Adapt the above program to change the color of its three sub-triangles at some depth of recursion. The illustration below shows two cases: on the left, the color is changed at depth 0 (the outmost level of recursion), on the right, at depth 2. If the user supplies a negative depth, the color never changes. (Hint: add a new optional parameter colorChangeDepth (which defaults to -1), and make this one smaller on each recursive subcall. Then, in the section of code before you recurse, test whether the parameter is zero, and change color.)
Write a function, recursive_min, that returns the smallest value in a nested number list. Assume there are no empty lists or sublists:
test(recursive_min([2, 9, [1, 13], 8, 6]) == 1)
test(recursive_min([2, [[100, 1], 90], [10, 13], 8, 6]) == 1)
test(recursive_min([2, [[13, -7], 90], [1, 100], 8, 6]) == -7)
test(recursive_min([[[-13, 7], 90], 2, [1, 100], 8, 6]) == -13)
Write a function count that returns the number of occurrences of target in a nested list:
test(count(2, []), 0)
test(count(2, [2, 9, [2, 1, 13, 2], 8, [2, 6]]) == 4)
test(count(7, [[9, [7, 1, 13, 2], 8], [7, 6]]) == 2)
test(count(15, [[9, [7, 1, 13, 2], 8], [2, 6]]) == 0)
test(count(5, [[5, [5, [1, 5], 5], 5], [5, 6]]) == 6)
test(count("a",
[["this",["a",["thing","a"],"a"],"is"], ["a","easy"]]) == 4)
Write a function flatten that returns a simple list containing all the values in a nested list:
test(flatten([2,9,[2,1,13,2],8,[2,6]]) == [2,9,2,1,13,2,8,2,6])
test(flatten([[9,[7,1,13,2],8],[7,6]]) == [9,7,1,13,2,8,7,6])
test(flatten([[9,[7,1,13,2],8],[2,6]]) == [9,7,1,13,2,8,2,6])
test(flatten([["this",["a",["thing"],"a"],"is"],["a","easy"]]) ==
["this","a","thing","a","is","a","easy"])
test(flatten([]) == [])
Rewrite the fibonacci algorithm without using recursion. Can you find bigger terms of the sequence? Can you find fib(200)?
Use help to find out what sys.getrecursionlimit() and sys.setrecursionlimit(n) do. Create several experiments similar to what was done in infinite_recursion.py to test your understanding of how these module functions work.

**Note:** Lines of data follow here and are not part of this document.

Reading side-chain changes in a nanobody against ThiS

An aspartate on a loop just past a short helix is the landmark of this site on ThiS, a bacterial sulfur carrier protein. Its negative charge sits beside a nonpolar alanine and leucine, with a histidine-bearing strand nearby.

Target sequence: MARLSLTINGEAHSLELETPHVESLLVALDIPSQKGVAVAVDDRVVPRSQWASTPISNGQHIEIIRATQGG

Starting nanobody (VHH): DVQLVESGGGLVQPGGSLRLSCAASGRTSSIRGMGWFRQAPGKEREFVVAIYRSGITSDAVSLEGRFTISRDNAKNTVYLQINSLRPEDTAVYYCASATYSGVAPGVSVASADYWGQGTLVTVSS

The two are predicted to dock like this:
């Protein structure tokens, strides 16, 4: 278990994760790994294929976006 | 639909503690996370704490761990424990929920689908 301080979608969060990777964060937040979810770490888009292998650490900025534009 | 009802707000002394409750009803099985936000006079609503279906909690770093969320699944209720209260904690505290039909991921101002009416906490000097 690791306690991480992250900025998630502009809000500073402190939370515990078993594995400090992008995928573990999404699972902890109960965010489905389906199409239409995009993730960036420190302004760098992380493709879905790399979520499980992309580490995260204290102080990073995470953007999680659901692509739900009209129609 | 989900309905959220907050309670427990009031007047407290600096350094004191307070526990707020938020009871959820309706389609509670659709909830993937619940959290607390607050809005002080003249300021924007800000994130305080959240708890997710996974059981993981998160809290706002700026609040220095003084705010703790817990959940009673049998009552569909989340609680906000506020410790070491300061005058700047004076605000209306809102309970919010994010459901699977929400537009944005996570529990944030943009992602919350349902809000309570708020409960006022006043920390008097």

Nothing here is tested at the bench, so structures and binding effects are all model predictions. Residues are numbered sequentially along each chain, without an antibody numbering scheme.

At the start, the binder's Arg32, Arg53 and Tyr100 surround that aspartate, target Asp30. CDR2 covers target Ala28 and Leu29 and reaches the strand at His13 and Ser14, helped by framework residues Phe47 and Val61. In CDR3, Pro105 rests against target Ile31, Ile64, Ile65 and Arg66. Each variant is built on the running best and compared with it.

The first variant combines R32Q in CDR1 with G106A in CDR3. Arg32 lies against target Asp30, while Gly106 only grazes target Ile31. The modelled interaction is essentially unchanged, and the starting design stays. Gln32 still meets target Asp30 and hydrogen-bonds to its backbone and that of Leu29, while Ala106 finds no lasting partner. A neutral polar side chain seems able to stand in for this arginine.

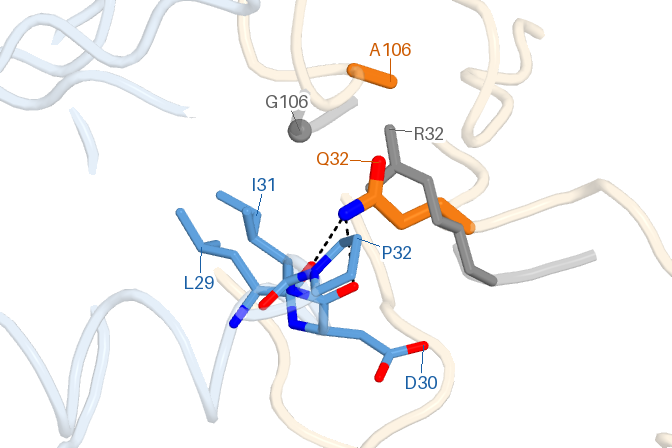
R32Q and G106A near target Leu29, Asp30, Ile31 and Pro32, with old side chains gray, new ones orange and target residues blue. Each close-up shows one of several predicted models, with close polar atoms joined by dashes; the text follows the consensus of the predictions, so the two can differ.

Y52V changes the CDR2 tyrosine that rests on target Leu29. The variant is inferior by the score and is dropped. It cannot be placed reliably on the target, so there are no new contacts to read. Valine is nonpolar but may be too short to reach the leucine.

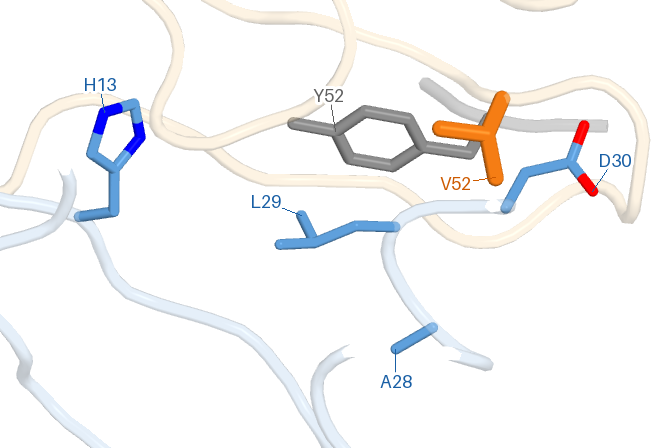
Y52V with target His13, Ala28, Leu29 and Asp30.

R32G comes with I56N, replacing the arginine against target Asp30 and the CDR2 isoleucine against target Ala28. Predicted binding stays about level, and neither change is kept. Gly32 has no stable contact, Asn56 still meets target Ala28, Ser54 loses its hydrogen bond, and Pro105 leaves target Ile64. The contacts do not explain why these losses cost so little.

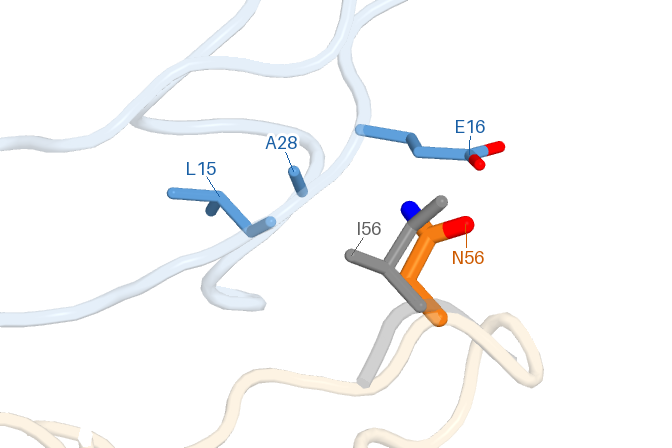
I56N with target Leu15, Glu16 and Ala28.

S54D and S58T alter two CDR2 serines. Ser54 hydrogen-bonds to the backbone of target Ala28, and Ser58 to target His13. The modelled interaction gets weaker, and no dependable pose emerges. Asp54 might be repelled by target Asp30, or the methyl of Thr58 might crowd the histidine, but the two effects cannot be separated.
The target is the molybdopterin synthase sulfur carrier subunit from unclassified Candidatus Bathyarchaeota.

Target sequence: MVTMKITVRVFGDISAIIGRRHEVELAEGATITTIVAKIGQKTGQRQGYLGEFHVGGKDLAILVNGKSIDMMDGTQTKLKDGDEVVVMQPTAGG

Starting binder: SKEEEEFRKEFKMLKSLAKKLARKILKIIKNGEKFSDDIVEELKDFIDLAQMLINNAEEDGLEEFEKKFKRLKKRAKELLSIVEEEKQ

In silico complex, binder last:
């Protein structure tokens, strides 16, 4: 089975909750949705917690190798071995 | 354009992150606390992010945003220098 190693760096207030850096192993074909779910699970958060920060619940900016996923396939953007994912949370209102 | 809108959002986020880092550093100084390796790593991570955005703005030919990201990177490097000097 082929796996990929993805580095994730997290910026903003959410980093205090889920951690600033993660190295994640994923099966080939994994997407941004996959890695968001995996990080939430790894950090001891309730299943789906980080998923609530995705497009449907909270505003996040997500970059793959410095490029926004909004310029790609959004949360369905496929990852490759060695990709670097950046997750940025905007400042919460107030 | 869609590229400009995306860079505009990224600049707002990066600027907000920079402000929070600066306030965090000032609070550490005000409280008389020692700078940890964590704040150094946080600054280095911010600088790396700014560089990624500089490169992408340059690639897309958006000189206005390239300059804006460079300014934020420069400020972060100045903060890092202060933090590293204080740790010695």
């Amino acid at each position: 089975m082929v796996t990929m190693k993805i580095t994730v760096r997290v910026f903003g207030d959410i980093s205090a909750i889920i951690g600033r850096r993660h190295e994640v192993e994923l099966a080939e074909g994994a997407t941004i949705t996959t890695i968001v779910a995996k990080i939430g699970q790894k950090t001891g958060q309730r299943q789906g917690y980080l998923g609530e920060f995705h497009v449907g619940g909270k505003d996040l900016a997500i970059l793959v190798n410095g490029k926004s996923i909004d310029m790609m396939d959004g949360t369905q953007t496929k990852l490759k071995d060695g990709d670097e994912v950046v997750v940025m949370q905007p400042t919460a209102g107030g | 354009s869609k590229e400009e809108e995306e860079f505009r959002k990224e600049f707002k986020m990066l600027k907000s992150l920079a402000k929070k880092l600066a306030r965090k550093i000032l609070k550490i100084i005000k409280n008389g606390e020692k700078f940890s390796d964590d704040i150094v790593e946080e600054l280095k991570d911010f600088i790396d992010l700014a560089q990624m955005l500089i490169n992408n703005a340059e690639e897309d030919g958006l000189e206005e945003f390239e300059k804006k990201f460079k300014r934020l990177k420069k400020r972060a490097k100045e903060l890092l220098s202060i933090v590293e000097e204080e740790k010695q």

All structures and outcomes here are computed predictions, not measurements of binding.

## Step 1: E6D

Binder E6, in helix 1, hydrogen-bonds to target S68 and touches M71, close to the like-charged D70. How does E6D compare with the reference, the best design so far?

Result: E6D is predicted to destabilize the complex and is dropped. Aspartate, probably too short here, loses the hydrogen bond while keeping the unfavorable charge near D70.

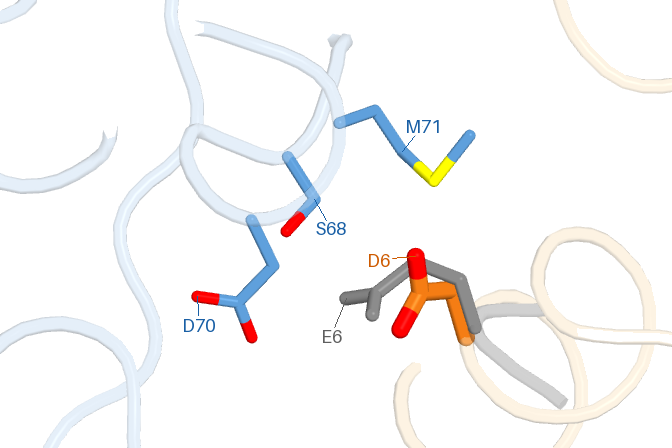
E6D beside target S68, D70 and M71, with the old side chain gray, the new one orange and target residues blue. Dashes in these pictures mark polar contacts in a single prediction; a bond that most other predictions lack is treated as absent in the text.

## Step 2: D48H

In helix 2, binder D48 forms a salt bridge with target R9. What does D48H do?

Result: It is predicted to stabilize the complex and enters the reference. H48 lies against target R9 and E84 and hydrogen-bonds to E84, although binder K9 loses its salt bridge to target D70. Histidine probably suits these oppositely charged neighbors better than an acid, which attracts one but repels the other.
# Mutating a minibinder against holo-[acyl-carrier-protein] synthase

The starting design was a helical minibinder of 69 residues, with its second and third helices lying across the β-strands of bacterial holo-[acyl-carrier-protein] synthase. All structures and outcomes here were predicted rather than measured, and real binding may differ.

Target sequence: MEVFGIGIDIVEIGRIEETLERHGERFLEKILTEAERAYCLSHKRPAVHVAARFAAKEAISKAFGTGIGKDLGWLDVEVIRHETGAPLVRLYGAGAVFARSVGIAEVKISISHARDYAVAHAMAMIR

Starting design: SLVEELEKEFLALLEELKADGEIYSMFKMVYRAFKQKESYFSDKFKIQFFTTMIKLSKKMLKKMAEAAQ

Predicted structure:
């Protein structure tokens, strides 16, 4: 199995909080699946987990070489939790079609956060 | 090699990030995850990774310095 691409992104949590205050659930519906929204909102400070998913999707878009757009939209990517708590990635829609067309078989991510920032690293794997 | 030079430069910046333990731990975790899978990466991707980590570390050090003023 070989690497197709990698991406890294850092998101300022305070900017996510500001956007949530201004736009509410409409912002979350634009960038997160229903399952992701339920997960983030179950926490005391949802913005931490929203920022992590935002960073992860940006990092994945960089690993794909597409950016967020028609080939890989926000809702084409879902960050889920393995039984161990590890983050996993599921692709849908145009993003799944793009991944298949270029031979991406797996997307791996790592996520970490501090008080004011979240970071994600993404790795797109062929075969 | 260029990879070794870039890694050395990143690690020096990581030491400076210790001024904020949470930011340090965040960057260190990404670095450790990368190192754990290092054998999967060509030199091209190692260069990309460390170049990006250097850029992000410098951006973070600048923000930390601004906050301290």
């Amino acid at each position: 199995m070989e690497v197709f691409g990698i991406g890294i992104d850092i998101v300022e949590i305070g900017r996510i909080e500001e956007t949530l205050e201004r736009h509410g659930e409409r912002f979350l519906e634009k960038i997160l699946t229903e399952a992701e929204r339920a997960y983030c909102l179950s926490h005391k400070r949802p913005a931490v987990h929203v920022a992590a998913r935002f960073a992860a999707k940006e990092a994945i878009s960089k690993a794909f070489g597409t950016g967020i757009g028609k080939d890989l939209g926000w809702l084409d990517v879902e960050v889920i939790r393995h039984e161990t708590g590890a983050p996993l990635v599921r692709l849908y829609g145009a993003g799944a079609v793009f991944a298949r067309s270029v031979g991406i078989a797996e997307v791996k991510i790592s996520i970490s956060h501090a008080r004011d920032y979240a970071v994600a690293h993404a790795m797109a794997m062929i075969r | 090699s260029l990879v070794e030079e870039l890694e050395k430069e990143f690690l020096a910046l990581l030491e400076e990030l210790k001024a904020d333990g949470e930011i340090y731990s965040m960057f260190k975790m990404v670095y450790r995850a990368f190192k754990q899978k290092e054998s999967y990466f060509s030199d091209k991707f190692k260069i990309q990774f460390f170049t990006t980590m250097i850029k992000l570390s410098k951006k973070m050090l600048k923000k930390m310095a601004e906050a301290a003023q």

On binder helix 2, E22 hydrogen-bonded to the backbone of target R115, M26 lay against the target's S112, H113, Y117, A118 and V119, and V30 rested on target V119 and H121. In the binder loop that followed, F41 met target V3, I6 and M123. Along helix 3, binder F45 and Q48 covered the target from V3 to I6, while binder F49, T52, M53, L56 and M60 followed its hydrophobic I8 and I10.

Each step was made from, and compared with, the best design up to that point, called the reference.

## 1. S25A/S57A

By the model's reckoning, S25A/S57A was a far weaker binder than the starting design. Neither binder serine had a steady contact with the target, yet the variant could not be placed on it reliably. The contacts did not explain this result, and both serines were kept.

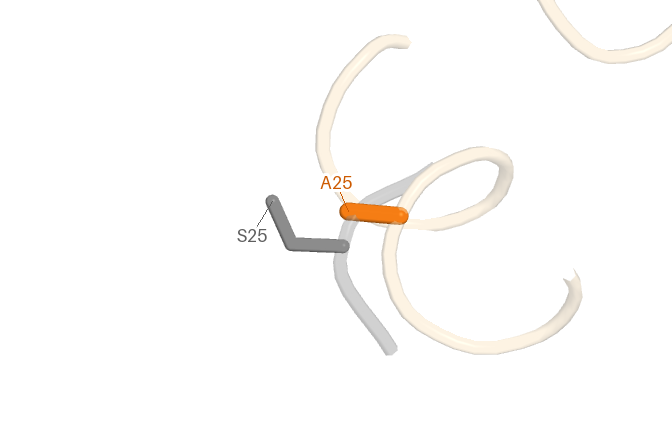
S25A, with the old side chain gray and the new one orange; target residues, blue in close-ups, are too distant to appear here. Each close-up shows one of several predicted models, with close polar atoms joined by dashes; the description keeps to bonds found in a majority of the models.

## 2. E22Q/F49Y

Write a program that walks a directory structure (as in the last section of this chapter), but instead of printing filenames, it returns a list of all the full paths of files in the directory or the subdirectories. (Don’t include directories in this list — just files.) For example, the output list might have elements like this:
["C:\Python31\Lib\site-packages\pygame\docs\ref\mask.html",
"C:\Python31\Lib\site-packages\pygame\docs\ref\midi.html",
...
"C:\Python31\Lib\site-packages\pygame\examples\aliens.py",
...
"C:\Python31\Lib\site-packages\pygame\examples\data\boom.wav",
... ]
Write a program named litter.py that creates an empty file named trash.txt in each subdirectory of a directory tree given the root of the tree as an argument (or the current directory as a default). Now write a program named cleanup.py that removes all these files.
Hint #1: Use the program from the example in the last section of this chapter as a basis for these two recursive programs. Because you’re going to destroy files on your disks, you better get this right, or you risk losing files you care about. So excellent advice is that initially you should fake the deletion of the files — just print the full path names of each file that you intend to delete. Once you’re happy that your logic is correct, and you can see that you’re not deleting the wrong things, you can replace the print statement with the real thing.
Hint #2: Look in the os module for a function that removes files.